Every day, we read news articles about war, shootings, pollution, inequality, and the threat of nuclear weapons. These stories may suggest that the world is in its worst state ever, especially for those who are marginalized.
But in a new TED talk and book, Harvard professor and acclaimed science writer Steven Pinker argues the world is not that bad. In fact, he says, humanity is improving every day. When you look at the data, our world is the best it's ever been.
Pinker also happens to be the author of Bill Gates' favorite book, "Enlightenment Now." Published in early 2018, the book chronicles human progress and concludes that now is the best time to be alive.
"You can always fool yourself into seeing a decline if you compare bleeding headlines of the present with rose-tinted images of the past," Pinker said on the TED stage. "What does the trajectory of the world look like when we measure well-being over time using a constant yardstick?"
Pinker relies on data to back up this claim. Here are a few takeaways from his talk:
- Thirty years ago in the US, there were 8.5 homicides for every 100,000 Americans, 35 million tons of particulate matter (a hazardous type of air pollution), and a poverty rate of 12%. Today, those figures are 5.3 homicides, 21 million tons of particulate matter, and a 7% poverty rate.
- In 2017, the world had 12 ongoing wars, 60 autocracies, 10% of its population in extreme poverty, and 10,325 nuclear arms. But in 1988, those stats were 23, 85, 37%, and more than 60,000, respectively.
- While 2017 may have seemed like a bad year for terrorism in Western Europe, with 238 deaths, 1988 was worse, with 440 casualties.
- For most of human history, life expectancy was around 30 years old worldwide. Today, it is more than 70 years old, and in most developed parts of the world, it's over 80.
- Just 250 years ago, a third of children in the world's richest countries did not live to see their fifth birthday. Today, less than 6% of children in the world's poorest countries die before they reach age 5.
- Today, less than 10% of the world subsists in extreme poverty, but 200 years ago, 90% did.
- Over the last century, we've become 96% less likely to die in car accidents, 88% less likely to be killed on the sidewalk, 99% less likely to die in a plane crash, 95% less likely to be killed on the job, and 89% less likely to die from a natural disaster.
- The amount of time we devote to housework has fallen from 60 hours a week to fewer than 15 hours a week. (However, that latter figure is higher for women than men.)
- Literacy is at an all-time high. Before the 17th century, just 5% of Europeans could read or write. But more than 90% of the world's population under the age of 25 can read and write today.
Pinker defines progress as problem-solving, and says humanity should think of issues like climate change and nuclear war as problems to be solved, not "apocalypses in waiting." Another over-arching argument of the book is that the world should feel grateful for the progress it has made.
As other writers have noted, Pinker's book ignores the fact that not all progress depends on gratitude.

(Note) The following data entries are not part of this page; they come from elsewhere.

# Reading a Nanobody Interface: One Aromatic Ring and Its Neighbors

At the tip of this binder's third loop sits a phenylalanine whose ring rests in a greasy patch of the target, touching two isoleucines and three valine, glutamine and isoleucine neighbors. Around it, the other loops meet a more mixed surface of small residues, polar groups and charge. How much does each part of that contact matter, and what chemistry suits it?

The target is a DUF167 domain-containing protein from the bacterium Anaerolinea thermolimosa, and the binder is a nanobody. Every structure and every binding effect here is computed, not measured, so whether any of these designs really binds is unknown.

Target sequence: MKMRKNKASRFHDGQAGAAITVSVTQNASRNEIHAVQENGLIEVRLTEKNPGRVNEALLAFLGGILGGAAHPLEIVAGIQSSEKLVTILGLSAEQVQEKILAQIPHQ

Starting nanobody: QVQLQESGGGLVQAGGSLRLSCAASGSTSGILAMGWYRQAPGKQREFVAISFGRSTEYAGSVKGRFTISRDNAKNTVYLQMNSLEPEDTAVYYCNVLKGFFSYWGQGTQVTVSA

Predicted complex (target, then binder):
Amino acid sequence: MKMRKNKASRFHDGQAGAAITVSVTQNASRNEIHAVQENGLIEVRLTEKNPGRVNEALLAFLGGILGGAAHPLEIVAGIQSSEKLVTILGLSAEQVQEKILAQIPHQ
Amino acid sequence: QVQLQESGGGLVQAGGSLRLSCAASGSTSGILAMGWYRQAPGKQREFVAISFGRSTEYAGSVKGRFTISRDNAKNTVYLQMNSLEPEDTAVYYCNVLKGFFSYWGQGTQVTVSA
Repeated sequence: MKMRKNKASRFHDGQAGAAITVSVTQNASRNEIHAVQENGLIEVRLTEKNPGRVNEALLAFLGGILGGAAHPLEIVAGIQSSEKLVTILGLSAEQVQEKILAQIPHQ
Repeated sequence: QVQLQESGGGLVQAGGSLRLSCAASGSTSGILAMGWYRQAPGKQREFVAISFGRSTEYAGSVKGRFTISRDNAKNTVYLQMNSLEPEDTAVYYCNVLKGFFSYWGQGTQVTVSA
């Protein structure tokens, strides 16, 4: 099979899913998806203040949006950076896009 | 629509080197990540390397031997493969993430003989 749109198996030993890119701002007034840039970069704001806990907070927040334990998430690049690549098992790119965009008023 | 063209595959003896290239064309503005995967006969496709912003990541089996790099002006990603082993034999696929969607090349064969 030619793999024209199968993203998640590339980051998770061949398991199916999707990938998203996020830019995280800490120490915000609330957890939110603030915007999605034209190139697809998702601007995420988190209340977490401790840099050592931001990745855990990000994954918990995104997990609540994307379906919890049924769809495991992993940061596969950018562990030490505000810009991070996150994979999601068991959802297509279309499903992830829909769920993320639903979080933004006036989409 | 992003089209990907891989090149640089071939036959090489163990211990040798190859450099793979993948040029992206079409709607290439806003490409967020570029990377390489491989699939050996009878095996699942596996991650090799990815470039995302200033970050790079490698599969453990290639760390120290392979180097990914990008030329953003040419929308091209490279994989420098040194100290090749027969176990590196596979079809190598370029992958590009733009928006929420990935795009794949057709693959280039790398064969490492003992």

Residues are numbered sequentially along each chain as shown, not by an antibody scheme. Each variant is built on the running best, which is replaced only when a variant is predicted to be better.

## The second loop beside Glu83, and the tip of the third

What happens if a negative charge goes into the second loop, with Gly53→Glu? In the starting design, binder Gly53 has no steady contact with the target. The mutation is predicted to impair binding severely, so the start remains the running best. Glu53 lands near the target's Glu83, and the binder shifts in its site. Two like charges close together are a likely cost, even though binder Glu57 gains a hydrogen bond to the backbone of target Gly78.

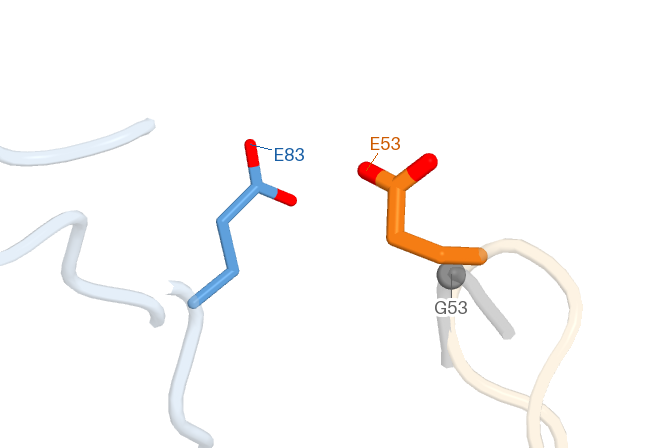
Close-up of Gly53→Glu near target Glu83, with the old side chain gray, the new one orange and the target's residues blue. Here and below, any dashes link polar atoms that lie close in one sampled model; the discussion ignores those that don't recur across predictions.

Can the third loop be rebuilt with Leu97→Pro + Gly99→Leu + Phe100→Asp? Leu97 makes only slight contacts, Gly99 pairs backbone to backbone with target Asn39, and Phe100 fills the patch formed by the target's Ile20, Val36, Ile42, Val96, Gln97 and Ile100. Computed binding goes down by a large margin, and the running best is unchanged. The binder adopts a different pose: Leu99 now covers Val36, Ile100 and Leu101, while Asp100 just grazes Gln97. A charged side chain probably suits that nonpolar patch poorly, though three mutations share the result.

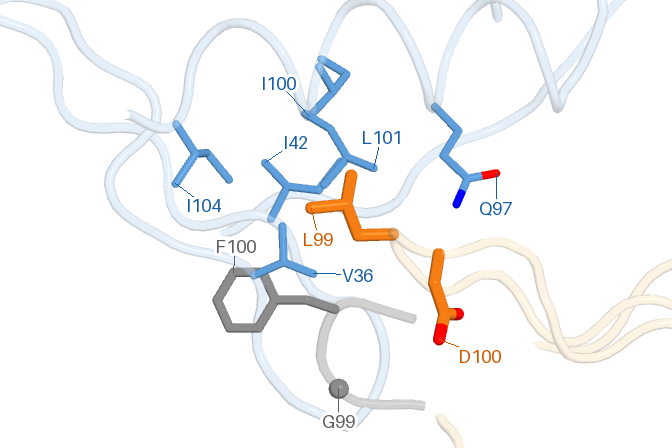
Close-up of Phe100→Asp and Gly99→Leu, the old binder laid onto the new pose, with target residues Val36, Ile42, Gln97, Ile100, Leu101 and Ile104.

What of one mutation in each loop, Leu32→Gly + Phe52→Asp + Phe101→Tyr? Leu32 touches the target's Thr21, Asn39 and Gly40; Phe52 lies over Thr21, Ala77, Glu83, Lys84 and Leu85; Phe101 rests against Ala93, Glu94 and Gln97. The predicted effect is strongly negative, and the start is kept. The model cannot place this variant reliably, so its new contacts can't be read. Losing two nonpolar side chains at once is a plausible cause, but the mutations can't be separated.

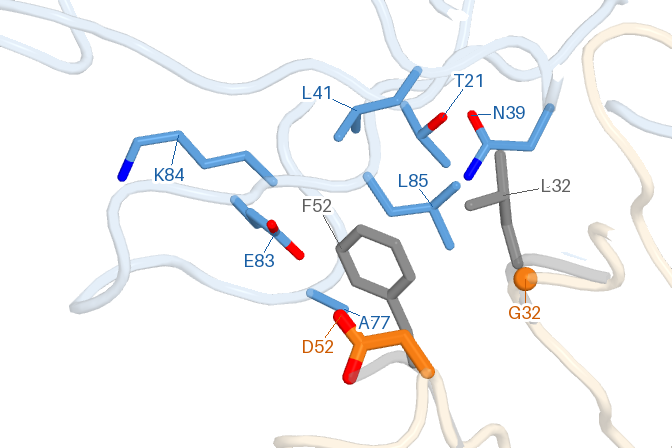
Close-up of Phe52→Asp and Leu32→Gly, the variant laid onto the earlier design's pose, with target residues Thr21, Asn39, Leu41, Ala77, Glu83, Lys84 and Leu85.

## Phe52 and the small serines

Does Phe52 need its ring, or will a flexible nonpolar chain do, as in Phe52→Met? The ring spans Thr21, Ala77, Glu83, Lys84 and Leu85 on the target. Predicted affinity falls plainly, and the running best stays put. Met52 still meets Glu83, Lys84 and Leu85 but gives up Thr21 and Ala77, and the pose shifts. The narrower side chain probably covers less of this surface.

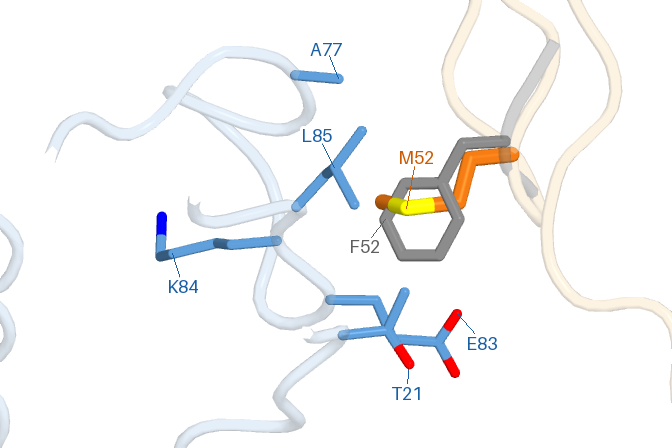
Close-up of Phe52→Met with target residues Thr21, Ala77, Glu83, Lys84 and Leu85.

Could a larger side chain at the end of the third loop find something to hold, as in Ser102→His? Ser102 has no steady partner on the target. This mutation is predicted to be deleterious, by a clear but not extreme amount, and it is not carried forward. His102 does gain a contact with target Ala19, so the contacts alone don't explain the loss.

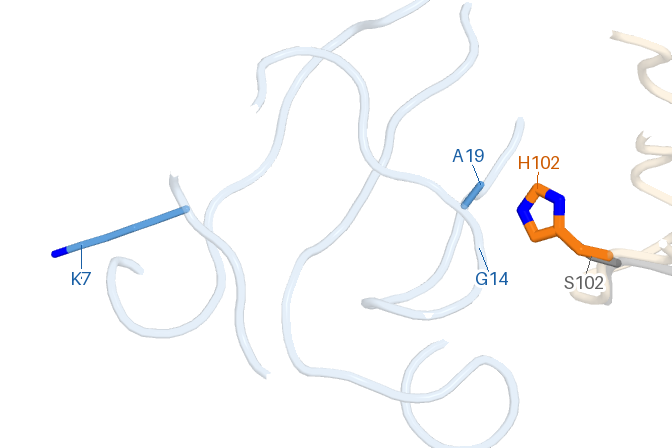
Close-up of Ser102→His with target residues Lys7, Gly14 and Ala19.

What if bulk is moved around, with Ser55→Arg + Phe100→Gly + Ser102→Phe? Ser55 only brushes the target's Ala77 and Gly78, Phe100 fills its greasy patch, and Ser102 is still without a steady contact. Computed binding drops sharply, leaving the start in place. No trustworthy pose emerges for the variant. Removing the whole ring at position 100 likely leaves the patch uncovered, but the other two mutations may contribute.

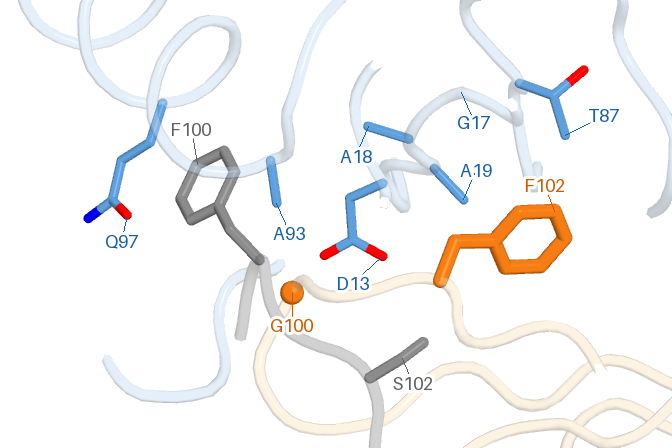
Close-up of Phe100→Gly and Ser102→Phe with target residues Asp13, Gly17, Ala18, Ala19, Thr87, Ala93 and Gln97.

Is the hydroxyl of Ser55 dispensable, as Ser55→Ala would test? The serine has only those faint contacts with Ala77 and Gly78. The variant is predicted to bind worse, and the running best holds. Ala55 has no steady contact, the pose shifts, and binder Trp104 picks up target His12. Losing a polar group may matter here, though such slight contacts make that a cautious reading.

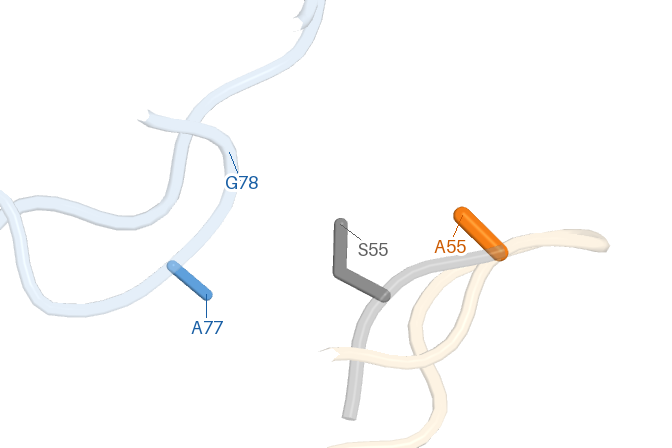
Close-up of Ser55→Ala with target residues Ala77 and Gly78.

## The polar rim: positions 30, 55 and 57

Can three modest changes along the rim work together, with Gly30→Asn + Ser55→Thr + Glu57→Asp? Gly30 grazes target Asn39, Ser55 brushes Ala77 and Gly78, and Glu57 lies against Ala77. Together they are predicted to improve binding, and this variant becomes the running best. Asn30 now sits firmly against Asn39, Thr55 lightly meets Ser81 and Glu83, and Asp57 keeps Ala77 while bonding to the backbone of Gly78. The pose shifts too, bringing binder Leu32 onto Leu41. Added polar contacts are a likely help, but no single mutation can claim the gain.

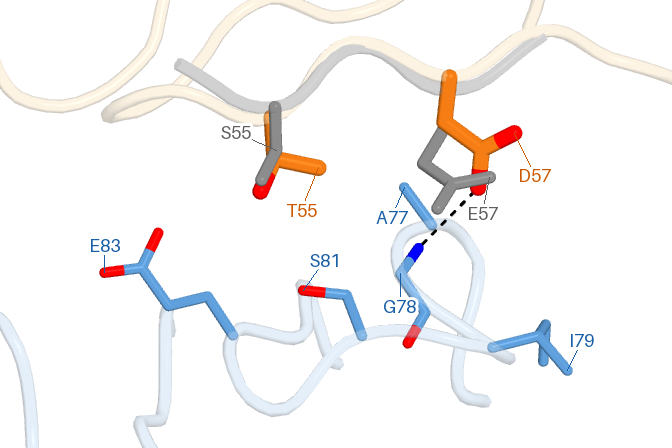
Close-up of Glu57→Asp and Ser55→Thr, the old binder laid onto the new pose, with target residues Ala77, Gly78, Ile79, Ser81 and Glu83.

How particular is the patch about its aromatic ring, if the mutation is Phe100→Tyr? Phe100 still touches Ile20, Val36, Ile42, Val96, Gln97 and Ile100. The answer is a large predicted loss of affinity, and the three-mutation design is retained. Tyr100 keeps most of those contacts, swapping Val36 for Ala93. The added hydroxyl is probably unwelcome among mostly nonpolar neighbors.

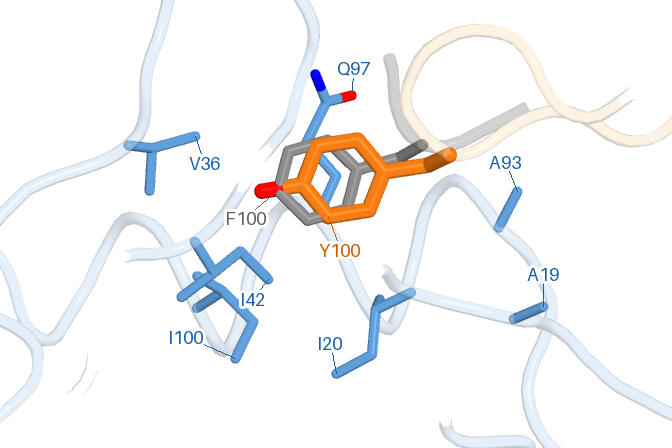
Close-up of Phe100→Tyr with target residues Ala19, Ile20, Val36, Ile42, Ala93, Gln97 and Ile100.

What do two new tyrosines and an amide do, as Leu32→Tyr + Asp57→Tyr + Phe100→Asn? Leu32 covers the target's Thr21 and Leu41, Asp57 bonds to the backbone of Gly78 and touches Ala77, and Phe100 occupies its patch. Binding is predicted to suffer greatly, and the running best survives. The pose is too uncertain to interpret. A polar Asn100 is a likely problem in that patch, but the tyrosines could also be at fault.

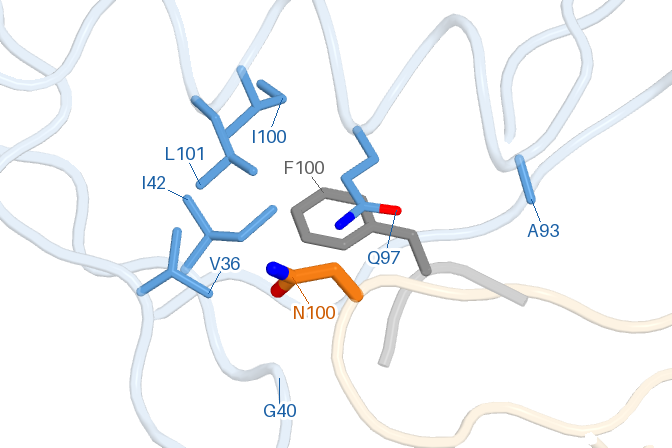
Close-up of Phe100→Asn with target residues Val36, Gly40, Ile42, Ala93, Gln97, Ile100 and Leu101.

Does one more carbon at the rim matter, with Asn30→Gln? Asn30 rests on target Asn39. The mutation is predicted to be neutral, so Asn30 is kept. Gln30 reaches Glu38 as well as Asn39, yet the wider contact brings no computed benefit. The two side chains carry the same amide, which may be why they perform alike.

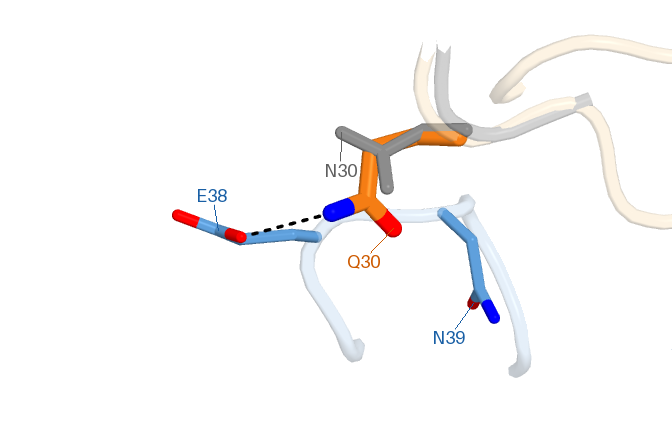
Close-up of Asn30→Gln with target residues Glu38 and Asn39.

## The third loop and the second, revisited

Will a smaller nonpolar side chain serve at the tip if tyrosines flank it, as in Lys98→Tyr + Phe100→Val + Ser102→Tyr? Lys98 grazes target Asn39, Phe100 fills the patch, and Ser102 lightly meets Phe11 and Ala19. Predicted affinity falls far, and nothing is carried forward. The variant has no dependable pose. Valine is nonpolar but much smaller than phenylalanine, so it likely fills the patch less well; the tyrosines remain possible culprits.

In a review of "Enlightenment Now," The Guardian's William Davies asks, "Martin Luther King Jr. could have been grateful not to be living in 1850s Louisiana, but where would that have got him?"
Without some existential angst, it could be easy to get too comfortable with the world's most pressing issues, especially if they do not affect us personally.
Pinker notes that while the world still has plenty of problems to solve, it's better to see the glass half full.
"We will never have a perfect world, and it would be dangerous to seek one," Pinker said. "But there's no limit to the betterments we can attain if we continue to apply knowledge to enhance human flourishing."